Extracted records
________

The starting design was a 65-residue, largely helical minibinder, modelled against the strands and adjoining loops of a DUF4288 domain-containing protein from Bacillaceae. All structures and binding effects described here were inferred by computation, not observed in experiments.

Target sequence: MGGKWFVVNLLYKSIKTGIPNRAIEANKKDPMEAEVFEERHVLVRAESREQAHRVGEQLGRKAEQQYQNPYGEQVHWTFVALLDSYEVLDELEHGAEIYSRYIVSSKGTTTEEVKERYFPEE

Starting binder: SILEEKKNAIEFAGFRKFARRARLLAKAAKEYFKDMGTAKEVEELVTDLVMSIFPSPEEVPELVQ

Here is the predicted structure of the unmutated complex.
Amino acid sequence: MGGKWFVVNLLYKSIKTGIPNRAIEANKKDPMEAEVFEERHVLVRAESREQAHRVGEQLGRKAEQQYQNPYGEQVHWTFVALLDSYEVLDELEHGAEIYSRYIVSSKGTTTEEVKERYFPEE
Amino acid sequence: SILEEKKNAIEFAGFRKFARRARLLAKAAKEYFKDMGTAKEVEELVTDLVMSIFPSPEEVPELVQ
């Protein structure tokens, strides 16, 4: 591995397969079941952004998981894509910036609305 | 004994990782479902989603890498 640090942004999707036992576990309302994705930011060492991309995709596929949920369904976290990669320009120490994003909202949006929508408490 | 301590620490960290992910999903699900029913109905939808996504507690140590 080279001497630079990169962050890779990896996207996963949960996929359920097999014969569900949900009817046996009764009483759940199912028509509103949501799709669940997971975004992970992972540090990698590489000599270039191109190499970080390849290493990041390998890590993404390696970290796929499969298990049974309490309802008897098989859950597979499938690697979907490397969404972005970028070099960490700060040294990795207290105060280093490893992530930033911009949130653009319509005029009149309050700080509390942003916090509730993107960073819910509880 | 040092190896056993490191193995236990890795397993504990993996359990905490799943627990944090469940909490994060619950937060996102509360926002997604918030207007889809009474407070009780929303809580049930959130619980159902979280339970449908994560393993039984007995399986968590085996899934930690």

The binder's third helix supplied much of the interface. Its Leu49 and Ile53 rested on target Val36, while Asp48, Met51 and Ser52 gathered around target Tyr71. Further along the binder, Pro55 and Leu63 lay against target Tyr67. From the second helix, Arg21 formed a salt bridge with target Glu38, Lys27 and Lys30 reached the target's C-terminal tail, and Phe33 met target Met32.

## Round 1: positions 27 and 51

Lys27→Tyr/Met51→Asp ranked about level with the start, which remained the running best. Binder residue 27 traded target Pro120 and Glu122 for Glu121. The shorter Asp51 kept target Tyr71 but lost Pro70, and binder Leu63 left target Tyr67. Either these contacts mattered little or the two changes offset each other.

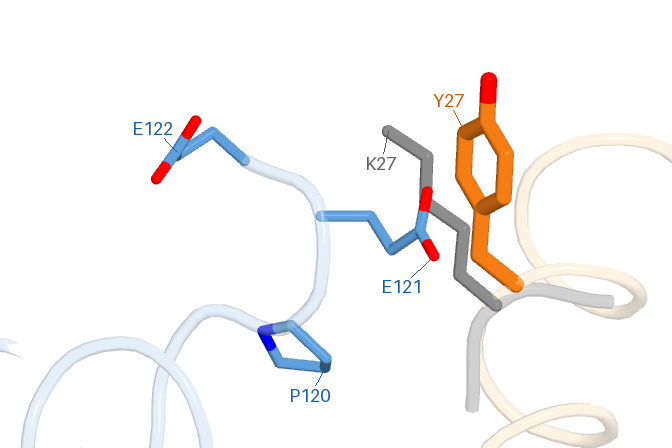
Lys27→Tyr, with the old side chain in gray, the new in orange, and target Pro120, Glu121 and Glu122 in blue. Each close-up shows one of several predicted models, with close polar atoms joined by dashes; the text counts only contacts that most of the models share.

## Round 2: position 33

________

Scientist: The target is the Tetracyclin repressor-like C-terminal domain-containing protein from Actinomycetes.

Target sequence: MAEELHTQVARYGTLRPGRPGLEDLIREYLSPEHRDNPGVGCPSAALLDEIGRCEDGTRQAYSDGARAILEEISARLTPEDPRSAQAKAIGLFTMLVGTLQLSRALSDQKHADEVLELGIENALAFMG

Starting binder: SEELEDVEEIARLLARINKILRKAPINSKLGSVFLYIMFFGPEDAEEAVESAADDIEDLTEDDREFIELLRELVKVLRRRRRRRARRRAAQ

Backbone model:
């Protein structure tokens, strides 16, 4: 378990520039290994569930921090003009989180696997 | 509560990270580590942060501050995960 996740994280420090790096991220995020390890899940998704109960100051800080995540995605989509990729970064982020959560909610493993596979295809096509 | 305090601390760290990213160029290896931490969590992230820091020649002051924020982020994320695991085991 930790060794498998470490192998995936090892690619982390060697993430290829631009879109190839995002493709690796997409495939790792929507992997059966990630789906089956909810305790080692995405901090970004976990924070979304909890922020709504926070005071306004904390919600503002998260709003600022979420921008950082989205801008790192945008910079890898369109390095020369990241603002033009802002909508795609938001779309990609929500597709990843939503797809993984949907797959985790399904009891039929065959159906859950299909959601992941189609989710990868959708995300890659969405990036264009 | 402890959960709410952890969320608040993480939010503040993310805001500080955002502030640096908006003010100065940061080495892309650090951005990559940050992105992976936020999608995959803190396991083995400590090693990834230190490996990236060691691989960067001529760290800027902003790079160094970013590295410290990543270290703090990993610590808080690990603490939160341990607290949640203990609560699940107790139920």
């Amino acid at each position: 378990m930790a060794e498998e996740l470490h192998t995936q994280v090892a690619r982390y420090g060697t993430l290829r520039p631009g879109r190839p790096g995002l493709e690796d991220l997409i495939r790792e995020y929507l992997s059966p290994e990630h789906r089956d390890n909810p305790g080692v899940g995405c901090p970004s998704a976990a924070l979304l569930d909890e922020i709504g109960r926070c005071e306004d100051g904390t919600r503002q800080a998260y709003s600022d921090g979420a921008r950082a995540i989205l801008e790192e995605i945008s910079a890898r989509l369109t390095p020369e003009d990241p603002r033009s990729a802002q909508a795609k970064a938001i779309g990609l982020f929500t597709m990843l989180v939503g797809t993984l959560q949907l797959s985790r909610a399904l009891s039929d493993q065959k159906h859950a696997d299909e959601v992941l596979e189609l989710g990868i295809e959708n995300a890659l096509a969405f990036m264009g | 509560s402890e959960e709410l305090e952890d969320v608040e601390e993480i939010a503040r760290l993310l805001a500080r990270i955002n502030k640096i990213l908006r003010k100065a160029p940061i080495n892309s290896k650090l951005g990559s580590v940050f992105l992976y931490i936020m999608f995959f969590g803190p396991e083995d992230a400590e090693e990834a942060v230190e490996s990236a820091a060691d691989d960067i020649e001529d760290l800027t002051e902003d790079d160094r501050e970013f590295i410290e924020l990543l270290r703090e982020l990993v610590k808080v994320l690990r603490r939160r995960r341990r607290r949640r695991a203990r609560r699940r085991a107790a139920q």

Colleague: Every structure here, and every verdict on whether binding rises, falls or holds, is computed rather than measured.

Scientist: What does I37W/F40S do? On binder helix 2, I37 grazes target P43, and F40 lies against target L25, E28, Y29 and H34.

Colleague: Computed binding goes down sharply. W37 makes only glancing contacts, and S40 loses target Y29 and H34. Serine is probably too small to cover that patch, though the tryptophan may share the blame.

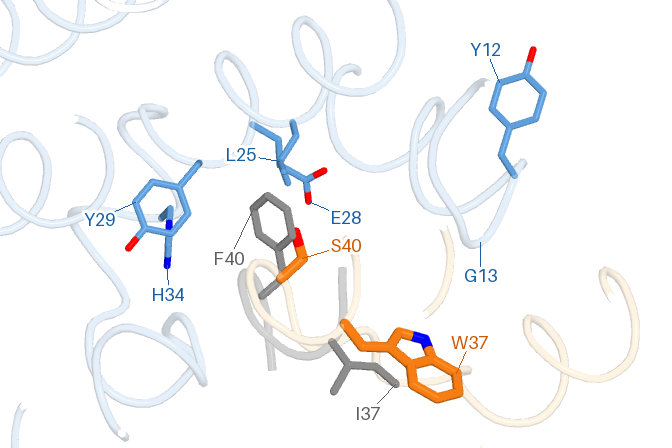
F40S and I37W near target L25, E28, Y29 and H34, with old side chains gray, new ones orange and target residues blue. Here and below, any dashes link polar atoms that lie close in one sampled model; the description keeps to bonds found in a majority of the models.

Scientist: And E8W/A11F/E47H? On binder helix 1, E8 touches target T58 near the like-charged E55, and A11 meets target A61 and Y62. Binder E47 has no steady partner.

________

ASSIGNED TASK:
Some lines above may hold the word "Colleague"; say how many do, giving nothing besides the number.

OUTPUT OF THE EXERCISE:
2